John Mullan ( brought up by Sandy Klein) wrote on the "advantages to write in a foreign language". He observed that "Vladimir Nabokov, who like Conrad had English as a third language, switched from writing in Russian to writing in English on emigrating to the US. He became one of the greatest prose stylists of this foreign language, playing with its words as only a foreigner might."
 
It seems Nabokov was also, say, ambidextrous in English.

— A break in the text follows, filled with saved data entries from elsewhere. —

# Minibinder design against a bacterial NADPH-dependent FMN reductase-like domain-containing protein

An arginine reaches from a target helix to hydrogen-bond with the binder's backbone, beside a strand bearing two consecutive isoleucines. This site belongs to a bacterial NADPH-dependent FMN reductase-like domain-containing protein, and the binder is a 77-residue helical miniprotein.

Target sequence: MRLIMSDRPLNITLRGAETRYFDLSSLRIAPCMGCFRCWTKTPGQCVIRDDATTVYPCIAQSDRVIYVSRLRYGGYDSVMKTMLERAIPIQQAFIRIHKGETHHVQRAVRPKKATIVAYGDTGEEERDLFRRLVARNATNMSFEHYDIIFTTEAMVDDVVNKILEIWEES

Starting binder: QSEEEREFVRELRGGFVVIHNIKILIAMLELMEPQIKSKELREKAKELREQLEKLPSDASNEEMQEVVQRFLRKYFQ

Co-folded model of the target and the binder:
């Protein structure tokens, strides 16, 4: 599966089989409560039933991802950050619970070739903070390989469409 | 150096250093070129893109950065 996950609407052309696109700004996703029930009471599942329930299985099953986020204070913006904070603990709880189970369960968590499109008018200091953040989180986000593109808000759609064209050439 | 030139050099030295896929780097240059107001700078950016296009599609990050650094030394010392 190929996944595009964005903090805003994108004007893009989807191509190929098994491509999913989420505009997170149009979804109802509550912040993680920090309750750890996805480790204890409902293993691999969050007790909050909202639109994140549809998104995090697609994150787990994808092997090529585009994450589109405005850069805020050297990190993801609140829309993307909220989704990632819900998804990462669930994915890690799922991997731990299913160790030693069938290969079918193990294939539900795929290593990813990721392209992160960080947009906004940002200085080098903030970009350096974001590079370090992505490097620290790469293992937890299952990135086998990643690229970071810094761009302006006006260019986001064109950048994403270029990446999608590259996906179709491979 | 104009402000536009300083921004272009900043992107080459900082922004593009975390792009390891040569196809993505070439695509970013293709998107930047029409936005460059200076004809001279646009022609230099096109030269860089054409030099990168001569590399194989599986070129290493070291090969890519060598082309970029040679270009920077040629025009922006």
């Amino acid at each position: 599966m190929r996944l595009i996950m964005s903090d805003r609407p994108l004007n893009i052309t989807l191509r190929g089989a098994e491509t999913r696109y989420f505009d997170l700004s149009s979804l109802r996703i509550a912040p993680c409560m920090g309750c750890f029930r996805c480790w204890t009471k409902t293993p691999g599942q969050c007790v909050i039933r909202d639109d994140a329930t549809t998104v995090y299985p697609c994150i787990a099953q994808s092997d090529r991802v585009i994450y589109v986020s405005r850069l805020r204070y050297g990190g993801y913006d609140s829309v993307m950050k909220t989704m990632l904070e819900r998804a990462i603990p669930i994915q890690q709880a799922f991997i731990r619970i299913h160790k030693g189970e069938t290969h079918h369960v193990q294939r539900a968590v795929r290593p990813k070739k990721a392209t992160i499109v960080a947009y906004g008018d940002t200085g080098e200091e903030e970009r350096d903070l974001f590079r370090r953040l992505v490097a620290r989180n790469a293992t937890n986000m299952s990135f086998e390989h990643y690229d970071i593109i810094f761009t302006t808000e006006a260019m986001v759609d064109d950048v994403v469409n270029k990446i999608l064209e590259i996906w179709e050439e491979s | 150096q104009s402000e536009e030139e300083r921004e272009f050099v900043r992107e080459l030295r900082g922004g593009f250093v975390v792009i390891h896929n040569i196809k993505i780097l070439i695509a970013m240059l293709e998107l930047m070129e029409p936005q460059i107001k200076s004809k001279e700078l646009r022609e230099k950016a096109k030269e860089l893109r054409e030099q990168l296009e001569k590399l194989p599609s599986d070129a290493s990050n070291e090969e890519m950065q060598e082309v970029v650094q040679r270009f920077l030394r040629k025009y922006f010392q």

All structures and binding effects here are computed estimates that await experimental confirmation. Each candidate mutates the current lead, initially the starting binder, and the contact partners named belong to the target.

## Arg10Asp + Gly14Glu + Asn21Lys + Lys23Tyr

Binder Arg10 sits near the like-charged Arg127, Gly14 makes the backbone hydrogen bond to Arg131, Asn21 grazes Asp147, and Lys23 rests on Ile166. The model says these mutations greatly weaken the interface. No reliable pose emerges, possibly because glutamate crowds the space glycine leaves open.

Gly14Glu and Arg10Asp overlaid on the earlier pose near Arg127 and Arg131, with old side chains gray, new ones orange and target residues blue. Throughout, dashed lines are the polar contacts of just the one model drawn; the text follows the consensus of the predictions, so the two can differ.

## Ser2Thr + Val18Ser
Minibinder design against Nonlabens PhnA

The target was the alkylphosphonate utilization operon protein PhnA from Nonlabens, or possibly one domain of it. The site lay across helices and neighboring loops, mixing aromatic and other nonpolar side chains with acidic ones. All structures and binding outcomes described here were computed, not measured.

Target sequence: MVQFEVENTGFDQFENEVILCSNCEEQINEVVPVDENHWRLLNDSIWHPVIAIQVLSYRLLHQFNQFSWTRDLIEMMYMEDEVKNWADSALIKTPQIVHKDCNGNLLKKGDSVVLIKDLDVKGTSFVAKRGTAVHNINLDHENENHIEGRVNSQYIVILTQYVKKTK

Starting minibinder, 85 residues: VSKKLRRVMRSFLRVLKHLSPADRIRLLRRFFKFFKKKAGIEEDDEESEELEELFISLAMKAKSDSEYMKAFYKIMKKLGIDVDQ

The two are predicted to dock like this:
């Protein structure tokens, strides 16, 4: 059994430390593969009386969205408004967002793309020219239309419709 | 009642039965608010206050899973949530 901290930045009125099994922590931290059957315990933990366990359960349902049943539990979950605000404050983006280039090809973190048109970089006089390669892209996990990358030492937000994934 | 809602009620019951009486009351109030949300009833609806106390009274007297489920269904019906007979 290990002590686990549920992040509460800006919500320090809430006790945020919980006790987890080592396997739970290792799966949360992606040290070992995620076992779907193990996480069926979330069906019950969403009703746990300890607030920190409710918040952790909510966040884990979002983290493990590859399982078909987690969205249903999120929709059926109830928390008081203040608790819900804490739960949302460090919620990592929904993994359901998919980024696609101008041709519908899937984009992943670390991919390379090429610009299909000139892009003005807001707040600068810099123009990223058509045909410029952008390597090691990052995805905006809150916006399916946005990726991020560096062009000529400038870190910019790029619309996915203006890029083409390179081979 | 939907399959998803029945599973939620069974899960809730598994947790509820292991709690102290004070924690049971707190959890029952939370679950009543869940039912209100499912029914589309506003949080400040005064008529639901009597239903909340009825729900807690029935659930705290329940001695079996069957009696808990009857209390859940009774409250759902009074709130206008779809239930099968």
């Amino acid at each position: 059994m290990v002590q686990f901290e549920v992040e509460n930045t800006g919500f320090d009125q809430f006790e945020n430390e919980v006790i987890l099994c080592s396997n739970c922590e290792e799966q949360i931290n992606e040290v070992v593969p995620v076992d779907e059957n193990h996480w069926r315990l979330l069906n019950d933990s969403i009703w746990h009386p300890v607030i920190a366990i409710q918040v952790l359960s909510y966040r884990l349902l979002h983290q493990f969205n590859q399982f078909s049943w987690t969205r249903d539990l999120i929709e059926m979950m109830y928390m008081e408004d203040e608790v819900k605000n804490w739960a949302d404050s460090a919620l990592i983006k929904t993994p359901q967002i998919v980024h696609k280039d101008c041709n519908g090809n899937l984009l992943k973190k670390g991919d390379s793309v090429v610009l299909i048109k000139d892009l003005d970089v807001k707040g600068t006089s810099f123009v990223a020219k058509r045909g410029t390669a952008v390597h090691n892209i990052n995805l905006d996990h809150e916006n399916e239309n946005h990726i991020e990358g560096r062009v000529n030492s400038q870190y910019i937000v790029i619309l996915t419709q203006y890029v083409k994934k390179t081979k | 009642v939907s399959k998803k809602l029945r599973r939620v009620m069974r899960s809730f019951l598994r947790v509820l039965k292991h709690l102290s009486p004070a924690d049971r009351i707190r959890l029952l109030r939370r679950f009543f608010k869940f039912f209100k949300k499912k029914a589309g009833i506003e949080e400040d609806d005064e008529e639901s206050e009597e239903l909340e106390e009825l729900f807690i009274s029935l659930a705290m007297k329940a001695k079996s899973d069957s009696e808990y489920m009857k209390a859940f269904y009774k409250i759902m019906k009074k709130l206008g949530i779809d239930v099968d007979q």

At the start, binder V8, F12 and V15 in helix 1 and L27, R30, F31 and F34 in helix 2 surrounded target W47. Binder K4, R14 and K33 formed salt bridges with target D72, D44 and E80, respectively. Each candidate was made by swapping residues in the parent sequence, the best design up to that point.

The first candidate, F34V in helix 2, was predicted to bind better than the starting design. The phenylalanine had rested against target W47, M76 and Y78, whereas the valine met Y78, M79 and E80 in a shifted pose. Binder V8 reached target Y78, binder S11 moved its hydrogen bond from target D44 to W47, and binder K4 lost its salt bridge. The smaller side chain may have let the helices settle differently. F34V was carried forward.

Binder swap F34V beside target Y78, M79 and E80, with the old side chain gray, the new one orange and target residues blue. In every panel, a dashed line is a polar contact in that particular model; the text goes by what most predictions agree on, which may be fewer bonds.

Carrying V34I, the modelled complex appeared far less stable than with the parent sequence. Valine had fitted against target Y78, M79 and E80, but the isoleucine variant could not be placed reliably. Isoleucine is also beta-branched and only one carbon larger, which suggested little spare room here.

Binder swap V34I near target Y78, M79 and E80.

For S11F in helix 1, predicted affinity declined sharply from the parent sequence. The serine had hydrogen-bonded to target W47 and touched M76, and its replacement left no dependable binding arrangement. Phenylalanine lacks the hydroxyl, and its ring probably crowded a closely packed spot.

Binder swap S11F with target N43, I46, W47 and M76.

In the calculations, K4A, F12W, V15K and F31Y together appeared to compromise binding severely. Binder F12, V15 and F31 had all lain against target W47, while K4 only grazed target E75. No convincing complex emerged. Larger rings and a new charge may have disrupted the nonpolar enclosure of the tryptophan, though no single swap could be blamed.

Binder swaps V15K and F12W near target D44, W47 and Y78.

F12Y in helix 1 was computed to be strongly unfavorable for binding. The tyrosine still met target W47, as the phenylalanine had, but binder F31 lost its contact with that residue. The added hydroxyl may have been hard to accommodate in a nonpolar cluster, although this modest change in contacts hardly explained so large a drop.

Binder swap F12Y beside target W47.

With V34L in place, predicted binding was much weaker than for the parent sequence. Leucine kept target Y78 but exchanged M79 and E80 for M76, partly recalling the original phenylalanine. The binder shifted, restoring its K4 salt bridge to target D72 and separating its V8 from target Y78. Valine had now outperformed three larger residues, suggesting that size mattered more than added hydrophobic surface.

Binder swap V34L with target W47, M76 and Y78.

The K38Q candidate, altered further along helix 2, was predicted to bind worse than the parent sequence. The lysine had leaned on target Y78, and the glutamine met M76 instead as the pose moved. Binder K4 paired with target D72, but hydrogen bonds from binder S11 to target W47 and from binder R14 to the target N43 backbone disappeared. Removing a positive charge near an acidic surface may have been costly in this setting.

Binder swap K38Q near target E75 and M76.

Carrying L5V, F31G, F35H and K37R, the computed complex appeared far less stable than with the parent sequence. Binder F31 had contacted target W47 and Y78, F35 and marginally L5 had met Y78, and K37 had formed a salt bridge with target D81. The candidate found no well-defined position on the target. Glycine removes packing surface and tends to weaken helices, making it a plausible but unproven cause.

He could employ "bloomers", "howlers","bloopers" and ... "boners" as well.

At the end of his Lectures on Literature we encounter " L'Envoi" where he states: ..."But if it may help you, if you have followed my instructions, to feel the pure satisfaction which an inspired and precise work of art givers; and this sense of satisfaction in its turn goes to build up a sense of more genuine mental comfort, the kind of comfort one feels when one realizes that for all its blunders and boners the inner texture of life is also a matter of inspiration and precision." 
... " I have tried to teach you to read books for the sake of their form, their visions, their art.  I have tried to teach you to feel a shiver of artistic satisfaction, to share not the emotions of the people in the book but the emotions of its author  - the joys and difficulties of creation..."
 
Also, like Jean Cocteau who wrote that "la vie est une chute horizontale", when going against common-sense and almost suggesting again Plato's cave, VN added:" we all are crashing to our death from the top story of our birth to the flat stones of the churchyard and wondering with an immortal Alice in Wonderland at the patterns of the passing wall". 
 
If I repeat VN over and over on the List this happens because a turning-back often helps us to read old writings with a new perspective as if confusing a live text and the empty plate of so many others we come across everyday.  I hope our ED agrees with that?